A multi-parameter diagnostic framework for radiation fog and nocturnal visibility

Fog formation is a complex boundary-layer phenomenon resulting from the combined effects of thermodynamic saturation, radiative cooling, surface moisture availability, and turbulence suppression. Many existing fog diagnostics evaluate these controlling factors separately, which limits their applicability under rapidly evolving nocturnal conditions. This study presents a multi-parameter diagnostic method designed to assess radiation fog occurrence, intensity, and associated visibility regimes from a climatological perspective. The proposed method integrates 38 coupled diagnostic relationships representing near-surface thermodynamics, radiative deficit, cloud–radiation interactions, synoptic moisture and pressure anomalies, humidity evolution, wind-induced turbulence suppression, latent cooling, and dew-point depression. These components are combined into a unified Radiation Fog Coefficient (RFC) and a normalized Radiation Fog Unit (RFU), enabling threshold-based classification of fog and reduced-visibility conditions.
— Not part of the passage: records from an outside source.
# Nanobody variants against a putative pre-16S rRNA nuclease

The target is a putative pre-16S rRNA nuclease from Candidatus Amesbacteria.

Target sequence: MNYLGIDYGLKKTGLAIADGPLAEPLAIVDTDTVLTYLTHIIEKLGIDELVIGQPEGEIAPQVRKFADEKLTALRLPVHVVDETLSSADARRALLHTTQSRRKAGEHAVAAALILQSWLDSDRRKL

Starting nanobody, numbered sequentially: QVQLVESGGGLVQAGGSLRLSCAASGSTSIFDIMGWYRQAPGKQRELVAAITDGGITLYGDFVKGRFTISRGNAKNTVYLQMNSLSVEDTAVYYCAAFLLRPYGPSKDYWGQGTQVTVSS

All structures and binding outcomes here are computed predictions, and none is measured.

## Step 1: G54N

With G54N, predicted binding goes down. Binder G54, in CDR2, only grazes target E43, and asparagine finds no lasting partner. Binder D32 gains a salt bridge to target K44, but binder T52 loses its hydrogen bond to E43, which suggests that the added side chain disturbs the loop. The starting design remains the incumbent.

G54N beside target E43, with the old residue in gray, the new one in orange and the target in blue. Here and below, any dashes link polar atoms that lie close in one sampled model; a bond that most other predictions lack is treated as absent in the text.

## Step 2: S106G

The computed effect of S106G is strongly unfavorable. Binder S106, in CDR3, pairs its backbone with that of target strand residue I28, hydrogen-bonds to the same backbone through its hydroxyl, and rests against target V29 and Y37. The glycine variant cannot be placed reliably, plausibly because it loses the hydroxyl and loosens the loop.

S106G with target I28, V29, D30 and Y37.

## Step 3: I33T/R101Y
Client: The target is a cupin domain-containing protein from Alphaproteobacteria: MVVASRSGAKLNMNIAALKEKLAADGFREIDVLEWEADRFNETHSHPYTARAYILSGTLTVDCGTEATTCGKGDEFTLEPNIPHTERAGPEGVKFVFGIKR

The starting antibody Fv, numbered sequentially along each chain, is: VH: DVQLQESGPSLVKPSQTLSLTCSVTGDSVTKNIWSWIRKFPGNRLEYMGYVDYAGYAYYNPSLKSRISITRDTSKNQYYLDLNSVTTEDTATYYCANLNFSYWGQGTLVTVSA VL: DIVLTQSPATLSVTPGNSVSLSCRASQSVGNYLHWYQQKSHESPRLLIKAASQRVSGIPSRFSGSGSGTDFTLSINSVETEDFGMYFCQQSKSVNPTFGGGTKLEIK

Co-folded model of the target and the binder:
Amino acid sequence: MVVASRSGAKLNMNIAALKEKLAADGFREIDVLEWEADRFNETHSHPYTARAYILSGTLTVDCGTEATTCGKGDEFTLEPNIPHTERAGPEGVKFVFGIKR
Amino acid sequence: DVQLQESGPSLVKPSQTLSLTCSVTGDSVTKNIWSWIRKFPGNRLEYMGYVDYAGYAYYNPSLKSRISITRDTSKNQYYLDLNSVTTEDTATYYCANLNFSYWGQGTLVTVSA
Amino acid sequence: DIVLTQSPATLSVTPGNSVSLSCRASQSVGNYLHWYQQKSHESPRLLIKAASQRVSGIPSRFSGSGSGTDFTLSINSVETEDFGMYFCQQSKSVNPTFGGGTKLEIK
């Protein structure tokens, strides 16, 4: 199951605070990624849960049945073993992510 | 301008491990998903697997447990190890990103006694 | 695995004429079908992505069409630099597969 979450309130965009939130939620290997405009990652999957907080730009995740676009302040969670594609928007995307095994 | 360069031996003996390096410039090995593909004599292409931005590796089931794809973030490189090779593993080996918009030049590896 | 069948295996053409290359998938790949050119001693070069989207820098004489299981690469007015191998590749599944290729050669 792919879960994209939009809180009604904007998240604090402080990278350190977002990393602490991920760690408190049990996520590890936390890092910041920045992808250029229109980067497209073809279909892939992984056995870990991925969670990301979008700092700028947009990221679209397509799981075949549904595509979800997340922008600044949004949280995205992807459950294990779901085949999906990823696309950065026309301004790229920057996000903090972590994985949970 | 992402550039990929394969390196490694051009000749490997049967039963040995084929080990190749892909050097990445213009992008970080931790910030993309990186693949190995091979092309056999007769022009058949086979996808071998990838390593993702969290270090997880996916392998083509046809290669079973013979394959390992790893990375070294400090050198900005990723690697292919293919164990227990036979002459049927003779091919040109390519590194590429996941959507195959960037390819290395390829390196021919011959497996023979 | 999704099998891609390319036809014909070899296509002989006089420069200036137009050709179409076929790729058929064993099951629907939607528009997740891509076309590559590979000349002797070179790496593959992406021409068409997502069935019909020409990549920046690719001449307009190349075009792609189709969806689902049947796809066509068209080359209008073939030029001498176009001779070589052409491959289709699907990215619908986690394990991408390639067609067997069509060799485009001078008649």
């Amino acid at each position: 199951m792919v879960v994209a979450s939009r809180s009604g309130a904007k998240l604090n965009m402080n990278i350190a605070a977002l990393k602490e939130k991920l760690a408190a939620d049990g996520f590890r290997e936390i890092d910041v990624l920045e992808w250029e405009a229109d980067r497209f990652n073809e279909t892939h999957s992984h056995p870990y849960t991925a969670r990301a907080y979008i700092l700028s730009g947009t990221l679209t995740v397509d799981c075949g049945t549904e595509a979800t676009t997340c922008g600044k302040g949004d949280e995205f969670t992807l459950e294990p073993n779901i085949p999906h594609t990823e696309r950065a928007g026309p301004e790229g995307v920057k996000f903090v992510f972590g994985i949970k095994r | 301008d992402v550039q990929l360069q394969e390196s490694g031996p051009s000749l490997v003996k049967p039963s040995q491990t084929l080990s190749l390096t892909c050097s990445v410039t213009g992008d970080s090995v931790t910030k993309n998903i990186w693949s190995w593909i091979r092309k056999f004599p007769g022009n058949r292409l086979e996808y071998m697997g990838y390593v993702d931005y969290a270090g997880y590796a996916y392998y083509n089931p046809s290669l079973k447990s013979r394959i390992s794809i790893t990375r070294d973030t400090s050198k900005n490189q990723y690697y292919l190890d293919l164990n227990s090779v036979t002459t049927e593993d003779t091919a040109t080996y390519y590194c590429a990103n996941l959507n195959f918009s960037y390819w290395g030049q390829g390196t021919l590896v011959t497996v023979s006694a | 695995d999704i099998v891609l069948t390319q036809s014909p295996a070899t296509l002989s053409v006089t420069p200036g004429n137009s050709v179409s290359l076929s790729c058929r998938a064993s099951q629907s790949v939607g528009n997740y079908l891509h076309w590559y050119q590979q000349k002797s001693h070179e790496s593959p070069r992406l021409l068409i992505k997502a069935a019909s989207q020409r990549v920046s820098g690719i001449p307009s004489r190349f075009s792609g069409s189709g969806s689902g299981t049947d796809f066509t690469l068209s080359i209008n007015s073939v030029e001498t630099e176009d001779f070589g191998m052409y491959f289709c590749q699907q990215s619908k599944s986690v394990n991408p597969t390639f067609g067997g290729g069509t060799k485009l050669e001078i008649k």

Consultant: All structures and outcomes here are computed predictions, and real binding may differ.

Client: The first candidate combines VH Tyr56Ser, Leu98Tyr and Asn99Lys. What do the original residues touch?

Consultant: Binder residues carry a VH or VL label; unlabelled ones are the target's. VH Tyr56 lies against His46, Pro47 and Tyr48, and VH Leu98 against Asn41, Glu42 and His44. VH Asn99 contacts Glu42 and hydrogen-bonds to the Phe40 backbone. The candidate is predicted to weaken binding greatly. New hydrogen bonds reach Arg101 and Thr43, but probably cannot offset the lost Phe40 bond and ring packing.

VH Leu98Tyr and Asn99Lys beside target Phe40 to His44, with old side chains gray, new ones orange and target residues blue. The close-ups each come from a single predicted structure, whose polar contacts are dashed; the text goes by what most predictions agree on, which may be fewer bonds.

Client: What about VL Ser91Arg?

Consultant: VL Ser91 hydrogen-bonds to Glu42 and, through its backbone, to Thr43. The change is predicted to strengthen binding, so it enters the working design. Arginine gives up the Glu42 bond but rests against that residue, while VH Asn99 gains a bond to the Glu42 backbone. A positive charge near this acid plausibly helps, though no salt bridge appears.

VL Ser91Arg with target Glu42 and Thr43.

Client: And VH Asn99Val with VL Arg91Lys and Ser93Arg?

The diagnostic method is evaluated using seven documented nocturnal reduced-visibility events across different regions of Türkiye, including both radiation-fog and deliberately selected non-radiation-fog events. This selection explicitly demonstrates the method’s ability to discriminate between true surface-based radiation fog and other types of visibility reductions. The analysis focuses on atmospheric conditions observed between 03:00 and 04:00 local time, corresponding to the period of strongest nocturnal radiative cooling when dew-point depression typically approaches its minimum values, creating thermodynamic conditions most favorable for radiation fog formation. Compared to traditional single-parameter diagnostics, the method demonstrates improved skill in representing the coupled thermodynamic and radiative evolution leading to fog formation. Overall, the proposed diagnostic approach provides a physically interpretable and scalable framework for climatological analyses of radiation fog occurrence and visibility variability under nocturnal boundary-layer conditions.